音乐,不就是时间的艺术吗?没有时间也就无法构成这即兴的乐章,同时它竟然也有一种让我们忘记时间的魔力,把冷冰冰的时间幻化成一种更永恒的东西,藏在某处,不会随时想起,但未曾遗忘。
因为有这些树,悉尼是一座好听的城市。
我还能看几次这样的大树,听几次这样的树曲?刚好正在读坂本龙一的《我还能再看到几次满月》,这是他在生命尽头留下的所思所想,更重要的是行动。
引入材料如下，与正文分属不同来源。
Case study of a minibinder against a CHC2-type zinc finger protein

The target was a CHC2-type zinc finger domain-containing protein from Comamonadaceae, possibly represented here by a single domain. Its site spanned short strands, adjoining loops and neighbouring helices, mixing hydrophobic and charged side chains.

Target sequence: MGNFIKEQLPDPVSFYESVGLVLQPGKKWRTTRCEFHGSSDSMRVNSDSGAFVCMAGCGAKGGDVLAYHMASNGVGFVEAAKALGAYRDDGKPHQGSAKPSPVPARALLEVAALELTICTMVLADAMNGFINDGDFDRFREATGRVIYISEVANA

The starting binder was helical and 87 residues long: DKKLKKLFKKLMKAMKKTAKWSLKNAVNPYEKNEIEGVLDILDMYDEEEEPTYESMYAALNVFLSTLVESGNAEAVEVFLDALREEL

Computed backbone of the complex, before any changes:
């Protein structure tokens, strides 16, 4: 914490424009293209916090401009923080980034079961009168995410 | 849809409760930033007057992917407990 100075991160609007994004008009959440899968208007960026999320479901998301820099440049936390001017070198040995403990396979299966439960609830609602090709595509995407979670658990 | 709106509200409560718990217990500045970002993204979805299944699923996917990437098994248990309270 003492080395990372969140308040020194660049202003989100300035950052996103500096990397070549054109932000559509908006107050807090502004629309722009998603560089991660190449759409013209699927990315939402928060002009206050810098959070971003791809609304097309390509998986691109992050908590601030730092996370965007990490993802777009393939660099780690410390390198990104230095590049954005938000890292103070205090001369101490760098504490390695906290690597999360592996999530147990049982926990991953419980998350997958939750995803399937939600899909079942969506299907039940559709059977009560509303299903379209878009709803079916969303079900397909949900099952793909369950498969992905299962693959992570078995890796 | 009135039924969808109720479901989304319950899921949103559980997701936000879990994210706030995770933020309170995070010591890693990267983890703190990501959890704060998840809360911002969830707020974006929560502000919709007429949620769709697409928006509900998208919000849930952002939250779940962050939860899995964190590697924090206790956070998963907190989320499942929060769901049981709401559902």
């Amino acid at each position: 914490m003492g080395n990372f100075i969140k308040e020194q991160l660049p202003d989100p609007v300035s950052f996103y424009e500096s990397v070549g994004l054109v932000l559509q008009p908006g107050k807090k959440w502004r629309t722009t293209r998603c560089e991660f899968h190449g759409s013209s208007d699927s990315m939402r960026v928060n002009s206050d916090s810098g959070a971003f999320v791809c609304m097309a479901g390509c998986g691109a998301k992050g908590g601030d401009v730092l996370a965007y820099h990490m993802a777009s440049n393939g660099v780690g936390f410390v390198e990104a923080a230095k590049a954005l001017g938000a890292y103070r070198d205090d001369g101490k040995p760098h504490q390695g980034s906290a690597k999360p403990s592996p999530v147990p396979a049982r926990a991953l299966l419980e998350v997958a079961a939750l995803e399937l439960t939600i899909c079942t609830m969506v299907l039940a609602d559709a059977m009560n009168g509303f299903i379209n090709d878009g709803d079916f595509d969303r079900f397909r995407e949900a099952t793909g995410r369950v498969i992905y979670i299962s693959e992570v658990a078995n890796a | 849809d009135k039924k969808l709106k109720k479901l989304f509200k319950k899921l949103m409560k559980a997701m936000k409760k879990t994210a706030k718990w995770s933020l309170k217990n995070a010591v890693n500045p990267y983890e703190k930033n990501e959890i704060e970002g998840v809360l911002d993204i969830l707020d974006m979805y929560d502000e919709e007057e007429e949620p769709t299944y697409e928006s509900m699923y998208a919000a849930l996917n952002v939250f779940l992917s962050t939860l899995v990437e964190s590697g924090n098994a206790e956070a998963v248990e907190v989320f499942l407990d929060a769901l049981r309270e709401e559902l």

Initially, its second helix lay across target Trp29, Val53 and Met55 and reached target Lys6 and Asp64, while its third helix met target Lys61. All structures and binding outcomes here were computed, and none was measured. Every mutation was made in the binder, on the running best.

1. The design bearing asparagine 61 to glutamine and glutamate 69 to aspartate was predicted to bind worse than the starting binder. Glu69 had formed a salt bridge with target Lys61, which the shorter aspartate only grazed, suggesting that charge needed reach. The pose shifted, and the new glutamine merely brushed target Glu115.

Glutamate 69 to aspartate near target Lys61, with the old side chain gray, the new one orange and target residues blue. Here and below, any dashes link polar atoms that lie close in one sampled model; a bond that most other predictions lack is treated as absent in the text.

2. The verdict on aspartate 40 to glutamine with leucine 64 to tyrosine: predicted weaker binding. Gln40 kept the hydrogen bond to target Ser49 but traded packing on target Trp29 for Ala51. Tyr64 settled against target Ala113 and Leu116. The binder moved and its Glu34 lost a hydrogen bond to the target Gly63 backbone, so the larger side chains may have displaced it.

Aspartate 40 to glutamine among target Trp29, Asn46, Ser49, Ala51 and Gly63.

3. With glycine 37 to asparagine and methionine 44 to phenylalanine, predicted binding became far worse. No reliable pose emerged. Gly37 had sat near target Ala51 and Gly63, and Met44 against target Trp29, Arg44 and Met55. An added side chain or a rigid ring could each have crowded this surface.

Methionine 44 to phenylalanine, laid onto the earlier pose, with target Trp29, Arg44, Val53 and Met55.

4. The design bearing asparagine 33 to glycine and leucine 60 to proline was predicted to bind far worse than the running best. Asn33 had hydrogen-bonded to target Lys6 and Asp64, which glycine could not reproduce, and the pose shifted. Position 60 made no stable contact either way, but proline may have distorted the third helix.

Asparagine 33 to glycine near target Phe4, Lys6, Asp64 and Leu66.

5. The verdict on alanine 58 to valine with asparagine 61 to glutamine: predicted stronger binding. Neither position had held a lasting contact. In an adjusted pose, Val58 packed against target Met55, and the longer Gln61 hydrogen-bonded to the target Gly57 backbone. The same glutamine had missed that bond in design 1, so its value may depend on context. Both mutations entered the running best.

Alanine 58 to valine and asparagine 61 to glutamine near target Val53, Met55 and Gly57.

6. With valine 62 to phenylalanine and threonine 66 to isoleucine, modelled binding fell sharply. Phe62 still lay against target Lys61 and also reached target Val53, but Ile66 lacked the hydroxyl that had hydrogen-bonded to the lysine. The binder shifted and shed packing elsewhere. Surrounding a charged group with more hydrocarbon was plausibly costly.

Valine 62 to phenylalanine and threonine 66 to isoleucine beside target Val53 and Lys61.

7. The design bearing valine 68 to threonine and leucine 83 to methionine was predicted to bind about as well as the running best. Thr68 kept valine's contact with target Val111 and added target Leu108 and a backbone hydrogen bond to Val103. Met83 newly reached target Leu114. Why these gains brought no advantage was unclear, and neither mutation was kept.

当被告知生命的额度,他还一直做着喜欢的音乐,为东京神宫外苑因开发而将被砍伐的树木请命,甚至给自己的葬礼挑选合适的曲目。一切都会灰飞烟灭,还需要燃烧吗?
“死是必然会降临的节日”“人是为了活着本身而活着”,知道如何迎接死亡,就应该知道如何活。有个假设性的问题,我们都试图回答过:如果你只有三天时间,你会做什么?或许认认真真地为这个问题给出答案,你就能找到方向。
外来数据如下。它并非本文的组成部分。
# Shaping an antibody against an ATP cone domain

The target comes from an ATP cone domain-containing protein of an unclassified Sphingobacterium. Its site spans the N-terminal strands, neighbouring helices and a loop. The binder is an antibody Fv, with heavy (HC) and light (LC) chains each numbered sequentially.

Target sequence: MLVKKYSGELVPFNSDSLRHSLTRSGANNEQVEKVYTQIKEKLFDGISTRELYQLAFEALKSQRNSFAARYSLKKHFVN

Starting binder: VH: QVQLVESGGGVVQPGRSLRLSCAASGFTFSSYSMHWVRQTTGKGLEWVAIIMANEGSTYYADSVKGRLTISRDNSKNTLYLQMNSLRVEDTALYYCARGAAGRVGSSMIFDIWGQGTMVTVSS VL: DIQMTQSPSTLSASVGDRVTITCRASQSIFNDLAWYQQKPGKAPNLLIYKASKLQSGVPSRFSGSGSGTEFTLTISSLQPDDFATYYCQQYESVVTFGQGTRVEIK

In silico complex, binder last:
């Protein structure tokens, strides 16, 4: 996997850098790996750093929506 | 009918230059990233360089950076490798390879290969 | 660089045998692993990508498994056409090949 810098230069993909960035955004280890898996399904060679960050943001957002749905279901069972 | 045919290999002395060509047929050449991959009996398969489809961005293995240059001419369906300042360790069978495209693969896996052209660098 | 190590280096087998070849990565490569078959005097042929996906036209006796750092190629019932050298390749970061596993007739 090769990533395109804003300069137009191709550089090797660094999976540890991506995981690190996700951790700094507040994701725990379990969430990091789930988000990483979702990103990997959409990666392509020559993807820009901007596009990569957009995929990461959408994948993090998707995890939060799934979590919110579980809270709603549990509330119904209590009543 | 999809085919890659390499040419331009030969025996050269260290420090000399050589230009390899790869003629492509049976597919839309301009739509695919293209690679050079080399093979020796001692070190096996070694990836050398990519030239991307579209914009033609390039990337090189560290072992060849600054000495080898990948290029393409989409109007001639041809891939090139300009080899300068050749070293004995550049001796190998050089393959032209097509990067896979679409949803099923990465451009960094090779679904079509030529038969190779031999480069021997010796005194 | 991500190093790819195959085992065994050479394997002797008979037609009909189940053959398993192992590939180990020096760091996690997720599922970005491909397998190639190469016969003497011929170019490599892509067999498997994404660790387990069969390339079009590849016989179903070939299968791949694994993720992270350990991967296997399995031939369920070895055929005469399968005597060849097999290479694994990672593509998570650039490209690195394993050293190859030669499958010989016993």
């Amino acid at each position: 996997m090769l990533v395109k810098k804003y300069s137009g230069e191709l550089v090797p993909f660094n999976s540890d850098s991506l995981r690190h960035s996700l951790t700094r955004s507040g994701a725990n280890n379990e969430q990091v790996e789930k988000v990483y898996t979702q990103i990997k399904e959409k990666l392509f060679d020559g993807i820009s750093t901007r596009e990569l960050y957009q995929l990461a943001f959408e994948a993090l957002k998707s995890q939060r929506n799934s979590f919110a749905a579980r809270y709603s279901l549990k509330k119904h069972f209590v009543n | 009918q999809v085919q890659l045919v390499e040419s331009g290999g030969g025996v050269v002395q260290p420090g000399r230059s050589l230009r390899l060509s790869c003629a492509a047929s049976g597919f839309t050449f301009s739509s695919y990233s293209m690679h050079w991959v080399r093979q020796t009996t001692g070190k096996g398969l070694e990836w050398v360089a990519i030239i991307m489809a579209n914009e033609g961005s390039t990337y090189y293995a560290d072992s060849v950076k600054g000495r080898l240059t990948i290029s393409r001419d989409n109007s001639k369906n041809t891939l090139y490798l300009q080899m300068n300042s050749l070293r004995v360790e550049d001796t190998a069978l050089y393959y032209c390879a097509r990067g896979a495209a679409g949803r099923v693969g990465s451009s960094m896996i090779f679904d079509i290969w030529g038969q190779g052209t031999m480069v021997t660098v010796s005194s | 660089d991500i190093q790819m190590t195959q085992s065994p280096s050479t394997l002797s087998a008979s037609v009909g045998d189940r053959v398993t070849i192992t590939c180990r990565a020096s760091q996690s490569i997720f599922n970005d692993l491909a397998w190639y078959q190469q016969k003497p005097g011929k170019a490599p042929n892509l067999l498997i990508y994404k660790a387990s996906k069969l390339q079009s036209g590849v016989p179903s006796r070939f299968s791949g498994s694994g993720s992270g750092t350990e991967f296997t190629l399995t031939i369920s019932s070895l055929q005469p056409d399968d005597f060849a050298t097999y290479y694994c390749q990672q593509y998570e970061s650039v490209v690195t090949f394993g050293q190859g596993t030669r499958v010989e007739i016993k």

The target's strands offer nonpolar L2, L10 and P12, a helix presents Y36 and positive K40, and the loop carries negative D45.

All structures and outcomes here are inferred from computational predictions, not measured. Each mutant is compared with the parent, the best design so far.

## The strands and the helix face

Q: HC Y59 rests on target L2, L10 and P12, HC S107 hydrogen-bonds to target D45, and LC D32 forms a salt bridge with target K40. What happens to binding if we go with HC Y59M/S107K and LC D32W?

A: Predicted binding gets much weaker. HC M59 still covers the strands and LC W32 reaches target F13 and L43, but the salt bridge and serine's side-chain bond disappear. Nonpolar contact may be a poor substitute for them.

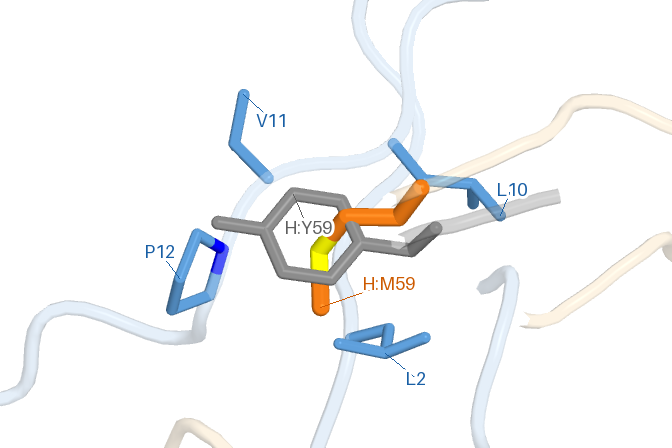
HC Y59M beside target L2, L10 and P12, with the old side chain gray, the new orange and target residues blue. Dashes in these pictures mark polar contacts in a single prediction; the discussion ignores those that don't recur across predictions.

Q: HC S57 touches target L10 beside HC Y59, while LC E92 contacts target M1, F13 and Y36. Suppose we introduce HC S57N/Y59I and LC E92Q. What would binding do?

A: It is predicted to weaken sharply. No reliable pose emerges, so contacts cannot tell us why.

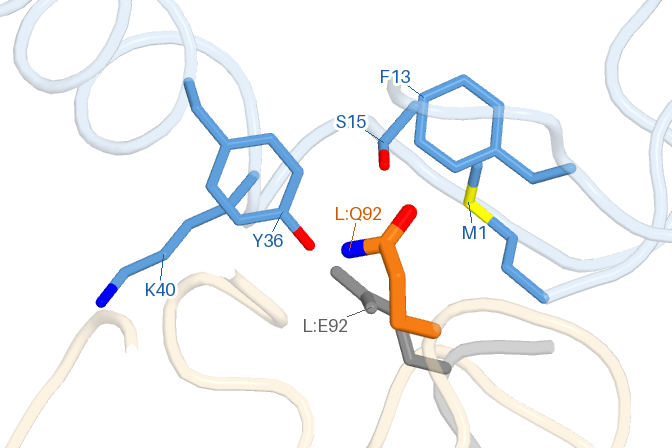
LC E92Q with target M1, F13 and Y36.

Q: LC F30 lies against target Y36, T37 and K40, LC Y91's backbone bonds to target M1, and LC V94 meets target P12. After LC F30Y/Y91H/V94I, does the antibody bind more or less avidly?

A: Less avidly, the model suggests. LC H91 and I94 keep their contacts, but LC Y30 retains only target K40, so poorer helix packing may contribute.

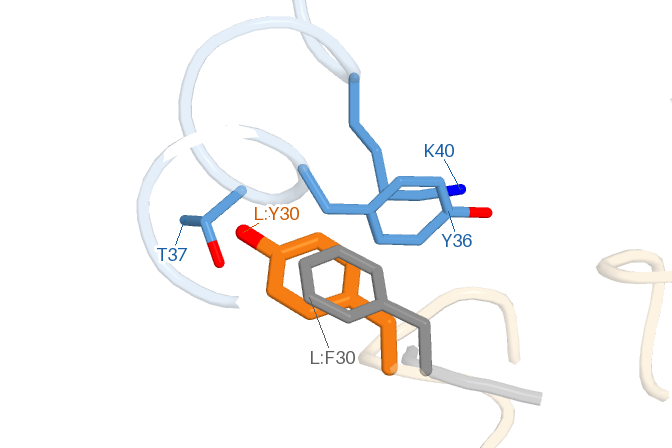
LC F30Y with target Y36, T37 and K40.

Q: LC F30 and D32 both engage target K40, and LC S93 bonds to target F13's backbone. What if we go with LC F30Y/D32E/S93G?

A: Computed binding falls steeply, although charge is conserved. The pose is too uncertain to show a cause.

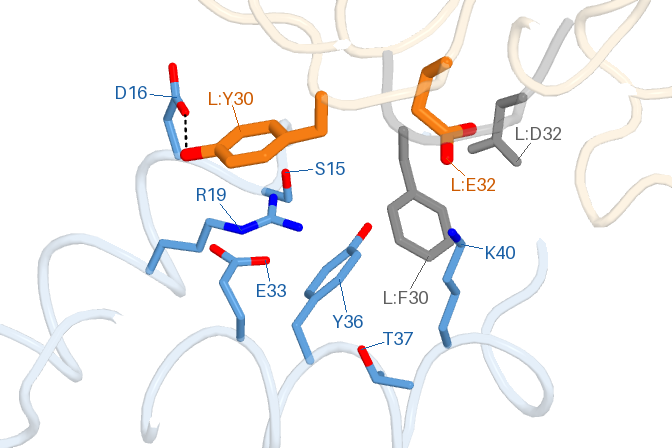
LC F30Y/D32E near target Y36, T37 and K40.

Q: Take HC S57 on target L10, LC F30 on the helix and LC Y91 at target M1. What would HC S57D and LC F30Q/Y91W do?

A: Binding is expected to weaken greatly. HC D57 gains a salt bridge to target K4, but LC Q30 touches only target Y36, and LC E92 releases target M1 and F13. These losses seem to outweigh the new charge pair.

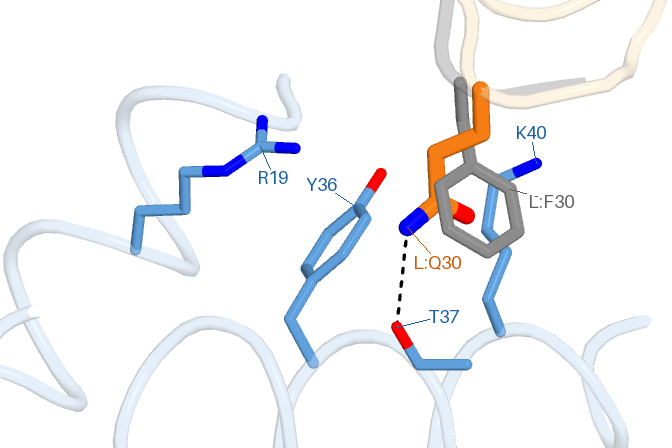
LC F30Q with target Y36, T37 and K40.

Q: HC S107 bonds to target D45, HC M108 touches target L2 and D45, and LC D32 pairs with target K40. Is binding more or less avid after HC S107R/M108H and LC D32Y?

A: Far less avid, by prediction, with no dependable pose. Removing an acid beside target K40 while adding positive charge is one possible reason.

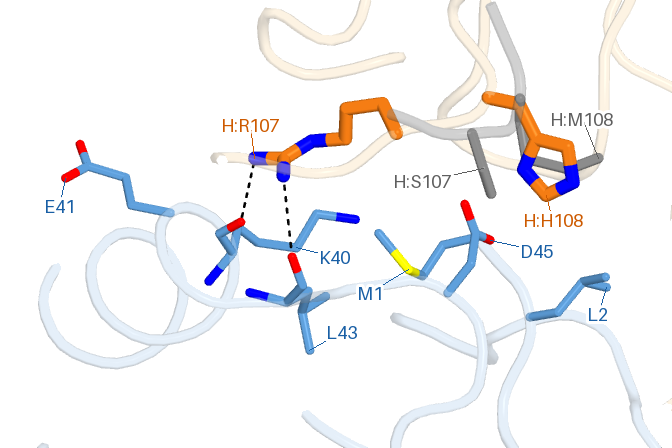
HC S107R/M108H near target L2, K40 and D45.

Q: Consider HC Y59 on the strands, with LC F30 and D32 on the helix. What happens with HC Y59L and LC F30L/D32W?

那么多年的旅行,遇到那么多美好的瞬间,听到一些话,它们的出现就算不是独一无二的,也正如坂本龙一患病时常想起的,由他所配乐的电影《遮蔽的天空》里的一段话:因为不知死何时将至,我们仍将生命视为无穷无尽、取之不竭的源泉。然而,一生所遇之事也许就只发生那么几次。曾经左右过我们人生的童年回忆浮现在心头的时刻还能有多少次呢?也许还能有四五次。目睹满月升起的时刻又还能有多少次呢?或许最多还能有二十次。但人们总是深信这些机会将无穷无尽。
在印度山区里迷路,当地人告诉我,跟着我,不要怕;在快餐店门口,因为朋友和一陌生人打了招呼,他就送我们几个从妹妹家里采的鳄梨;在斐济,天朗气清的晚上,只要你抬头,就能看见一抹银河,像高级料理摆盘上的厨师随意地一刷;如果正好有一轮明月,让你也看见了,想起了大学时最喜欢的唐诗《春江花月夜》:“江畔何人初见月,江月何年初照人?”当人们由风景中看见了时间,是否知道一切皆有时?